━━ Extracted data ━━

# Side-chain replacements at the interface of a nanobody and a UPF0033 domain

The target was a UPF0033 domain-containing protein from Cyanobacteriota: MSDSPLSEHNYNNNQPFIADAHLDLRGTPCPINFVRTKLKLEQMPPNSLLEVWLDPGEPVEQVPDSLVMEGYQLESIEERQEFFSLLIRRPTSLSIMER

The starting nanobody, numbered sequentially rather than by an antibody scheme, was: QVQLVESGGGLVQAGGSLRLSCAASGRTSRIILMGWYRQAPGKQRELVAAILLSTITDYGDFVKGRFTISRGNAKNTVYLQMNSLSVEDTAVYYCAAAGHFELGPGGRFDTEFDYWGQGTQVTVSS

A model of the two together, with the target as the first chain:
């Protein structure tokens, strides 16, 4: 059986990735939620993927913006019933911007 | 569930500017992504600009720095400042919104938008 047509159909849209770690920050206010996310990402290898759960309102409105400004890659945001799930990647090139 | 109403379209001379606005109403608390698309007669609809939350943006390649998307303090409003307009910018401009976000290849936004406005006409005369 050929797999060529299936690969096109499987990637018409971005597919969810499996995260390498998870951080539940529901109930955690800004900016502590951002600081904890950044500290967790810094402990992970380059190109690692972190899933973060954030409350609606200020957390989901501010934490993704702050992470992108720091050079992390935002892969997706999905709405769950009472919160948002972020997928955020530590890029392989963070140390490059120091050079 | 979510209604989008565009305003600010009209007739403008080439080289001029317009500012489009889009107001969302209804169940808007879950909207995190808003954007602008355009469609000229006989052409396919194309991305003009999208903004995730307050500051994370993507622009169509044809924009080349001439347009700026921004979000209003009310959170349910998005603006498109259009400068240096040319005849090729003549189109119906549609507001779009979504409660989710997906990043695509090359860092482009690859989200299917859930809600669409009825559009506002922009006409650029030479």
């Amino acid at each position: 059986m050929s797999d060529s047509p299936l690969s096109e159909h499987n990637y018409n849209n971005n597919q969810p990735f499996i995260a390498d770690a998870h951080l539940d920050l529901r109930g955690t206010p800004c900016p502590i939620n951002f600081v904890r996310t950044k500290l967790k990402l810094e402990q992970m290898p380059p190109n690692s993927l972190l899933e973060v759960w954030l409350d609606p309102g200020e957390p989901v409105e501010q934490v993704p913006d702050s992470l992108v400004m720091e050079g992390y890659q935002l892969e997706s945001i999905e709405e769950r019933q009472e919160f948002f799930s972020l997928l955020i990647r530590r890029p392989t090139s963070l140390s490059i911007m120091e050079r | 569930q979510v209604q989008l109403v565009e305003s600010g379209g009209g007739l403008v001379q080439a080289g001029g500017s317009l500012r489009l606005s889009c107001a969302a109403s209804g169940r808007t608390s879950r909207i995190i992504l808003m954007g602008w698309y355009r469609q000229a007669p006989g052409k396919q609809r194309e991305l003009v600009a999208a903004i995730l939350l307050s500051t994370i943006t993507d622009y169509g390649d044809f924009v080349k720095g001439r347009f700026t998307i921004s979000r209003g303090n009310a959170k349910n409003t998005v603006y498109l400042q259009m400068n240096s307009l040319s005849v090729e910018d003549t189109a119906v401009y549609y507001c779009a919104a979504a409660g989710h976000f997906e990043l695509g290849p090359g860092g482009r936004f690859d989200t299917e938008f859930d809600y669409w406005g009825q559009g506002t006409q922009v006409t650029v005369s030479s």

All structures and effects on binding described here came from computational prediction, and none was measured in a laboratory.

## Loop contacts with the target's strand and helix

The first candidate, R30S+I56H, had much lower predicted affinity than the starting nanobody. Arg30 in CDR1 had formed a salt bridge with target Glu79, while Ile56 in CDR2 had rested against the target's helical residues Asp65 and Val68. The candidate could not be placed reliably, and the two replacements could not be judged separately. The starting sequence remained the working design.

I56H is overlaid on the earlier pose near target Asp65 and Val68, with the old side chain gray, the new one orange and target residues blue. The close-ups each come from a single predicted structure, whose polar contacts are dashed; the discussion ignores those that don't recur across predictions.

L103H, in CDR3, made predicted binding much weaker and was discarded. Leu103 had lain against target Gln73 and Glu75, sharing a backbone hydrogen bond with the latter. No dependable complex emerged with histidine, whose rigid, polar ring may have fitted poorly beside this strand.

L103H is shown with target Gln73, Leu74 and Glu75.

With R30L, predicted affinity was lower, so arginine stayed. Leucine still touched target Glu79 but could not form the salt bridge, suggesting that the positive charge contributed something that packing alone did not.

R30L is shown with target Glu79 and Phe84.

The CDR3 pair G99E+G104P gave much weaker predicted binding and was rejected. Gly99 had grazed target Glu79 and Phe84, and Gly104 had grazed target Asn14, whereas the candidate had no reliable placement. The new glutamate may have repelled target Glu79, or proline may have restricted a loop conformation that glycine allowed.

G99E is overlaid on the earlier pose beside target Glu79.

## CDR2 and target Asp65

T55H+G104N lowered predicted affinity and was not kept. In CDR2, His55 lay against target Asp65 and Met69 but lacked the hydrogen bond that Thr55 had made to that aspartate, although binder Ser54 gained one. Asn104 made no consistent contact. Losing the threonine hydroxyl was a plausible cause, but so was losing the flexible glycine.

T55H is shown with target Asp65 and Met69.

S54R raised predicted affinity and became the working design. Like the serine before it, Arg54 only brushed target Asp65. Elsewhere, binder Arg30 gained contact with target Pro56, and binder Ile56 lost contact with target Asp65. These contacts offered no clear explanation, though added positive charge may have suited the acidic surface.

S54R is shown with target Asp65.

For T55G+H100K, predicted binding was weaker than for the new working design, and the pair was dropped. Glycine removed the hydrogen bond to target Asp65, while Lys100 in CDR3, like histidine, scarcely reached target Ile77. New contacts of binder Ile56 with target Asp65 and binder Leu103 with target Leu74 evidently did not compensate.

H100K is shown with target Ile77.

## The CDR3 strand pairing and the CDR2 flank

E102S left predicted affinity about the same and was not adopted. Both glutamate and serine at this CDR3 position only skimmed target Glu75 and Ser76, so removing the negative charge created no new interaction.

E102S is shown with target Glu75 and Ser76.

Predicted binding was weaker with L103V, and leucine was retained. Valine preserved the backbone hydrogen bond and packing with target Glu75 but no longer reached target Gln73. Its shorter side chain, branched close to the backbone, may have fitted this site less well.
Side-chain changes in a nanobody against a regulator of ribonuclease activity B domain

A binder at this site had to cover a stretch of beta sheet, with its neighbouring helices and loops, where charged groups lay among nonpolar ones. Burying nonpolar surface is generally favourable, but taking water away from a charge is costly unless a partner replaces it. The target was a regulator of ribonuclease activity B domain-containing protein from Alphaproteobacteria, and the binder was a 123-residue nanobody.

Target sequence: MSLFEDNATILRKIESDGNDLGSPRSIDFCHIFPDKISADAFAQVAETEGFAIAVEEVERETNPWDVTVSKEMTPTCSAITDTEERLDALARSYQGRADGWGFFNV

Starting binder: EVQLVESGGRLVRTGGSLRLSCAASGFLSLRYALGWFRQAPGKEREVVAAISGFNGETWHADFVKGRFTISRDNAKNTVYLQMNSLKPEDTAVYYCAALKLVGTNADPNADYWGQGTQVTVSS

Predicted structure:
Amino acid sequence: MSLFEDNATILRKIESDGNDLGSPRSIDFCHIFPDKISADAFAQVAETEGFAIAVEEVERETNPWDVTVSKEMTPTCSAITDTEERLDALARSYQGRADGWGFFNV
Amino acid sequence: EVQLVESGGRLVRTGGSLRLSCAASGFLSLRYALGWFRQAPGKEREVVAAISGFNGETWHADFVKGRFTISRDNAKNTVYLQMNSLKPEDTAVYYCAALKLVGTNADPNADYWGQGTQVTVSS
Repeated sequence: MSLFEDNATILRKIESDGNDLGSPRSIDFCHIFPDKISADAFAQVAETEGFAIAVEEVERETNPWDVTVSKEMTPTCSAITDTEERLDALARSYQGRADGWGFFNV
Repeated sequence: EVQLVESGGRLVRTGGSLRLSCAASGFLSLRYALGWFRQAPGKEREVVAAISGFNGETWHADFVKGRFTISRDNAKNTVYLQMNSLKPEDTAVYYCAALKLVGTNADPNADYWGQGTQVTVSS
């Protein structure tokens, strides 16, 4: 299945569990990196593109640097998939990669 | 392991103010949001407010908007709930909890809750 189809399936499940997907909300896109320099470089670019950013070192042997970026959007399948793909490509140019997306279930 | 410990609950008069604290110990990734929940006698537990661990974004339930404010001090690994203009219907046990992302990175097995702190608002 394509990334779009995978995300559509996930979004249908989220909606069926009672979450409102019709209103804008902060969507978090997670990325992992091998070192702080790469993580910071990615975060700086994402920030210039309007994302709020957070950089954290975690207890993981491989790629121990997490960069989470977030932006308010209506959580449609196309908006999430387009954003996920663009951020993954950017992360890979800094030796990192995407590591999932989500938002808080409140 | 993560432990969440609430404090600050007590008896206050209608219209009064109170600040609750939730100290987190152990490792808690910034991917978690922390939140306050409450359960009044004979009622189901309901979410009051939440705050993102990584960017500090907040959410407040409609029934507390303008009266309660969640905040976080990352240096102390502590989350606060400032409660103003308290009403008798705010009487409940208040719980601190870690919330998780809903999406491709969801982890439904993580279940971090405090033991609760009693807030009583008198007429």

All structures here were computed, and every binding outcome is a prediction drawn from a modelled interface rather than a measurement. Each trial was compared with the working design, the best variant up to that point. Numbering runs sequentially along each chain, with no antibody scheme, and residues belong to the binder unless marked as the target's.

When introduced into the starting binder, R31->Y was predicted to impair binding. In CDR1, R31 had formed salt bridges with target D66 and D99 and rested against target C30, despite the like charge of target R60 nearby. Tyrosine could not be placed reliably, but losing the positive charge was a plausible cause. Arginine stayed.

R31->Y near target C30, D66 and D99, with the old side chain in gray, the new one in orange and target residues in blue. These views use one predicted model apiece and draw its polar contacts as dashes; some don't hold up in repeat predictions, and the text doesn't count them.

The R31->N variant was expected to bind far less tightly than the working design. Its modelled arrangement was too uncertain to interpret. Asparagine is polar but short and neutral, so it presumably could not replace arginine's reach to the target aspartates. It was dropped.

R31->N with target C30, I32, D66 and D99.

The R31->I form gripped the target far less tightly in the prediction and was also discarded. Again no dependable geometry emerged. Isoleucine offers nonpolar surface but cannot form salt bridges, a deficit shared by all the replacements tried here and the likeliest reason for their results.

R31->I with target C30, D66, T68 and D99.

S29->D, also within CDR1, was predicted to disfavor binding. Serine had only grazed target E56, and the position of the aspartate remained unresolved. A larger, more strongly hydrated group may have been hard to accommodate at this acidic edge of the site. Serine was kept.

━━━

Among the records above, count the lines that include the word "Repeated" and state the number by itself.

### Exercise output
2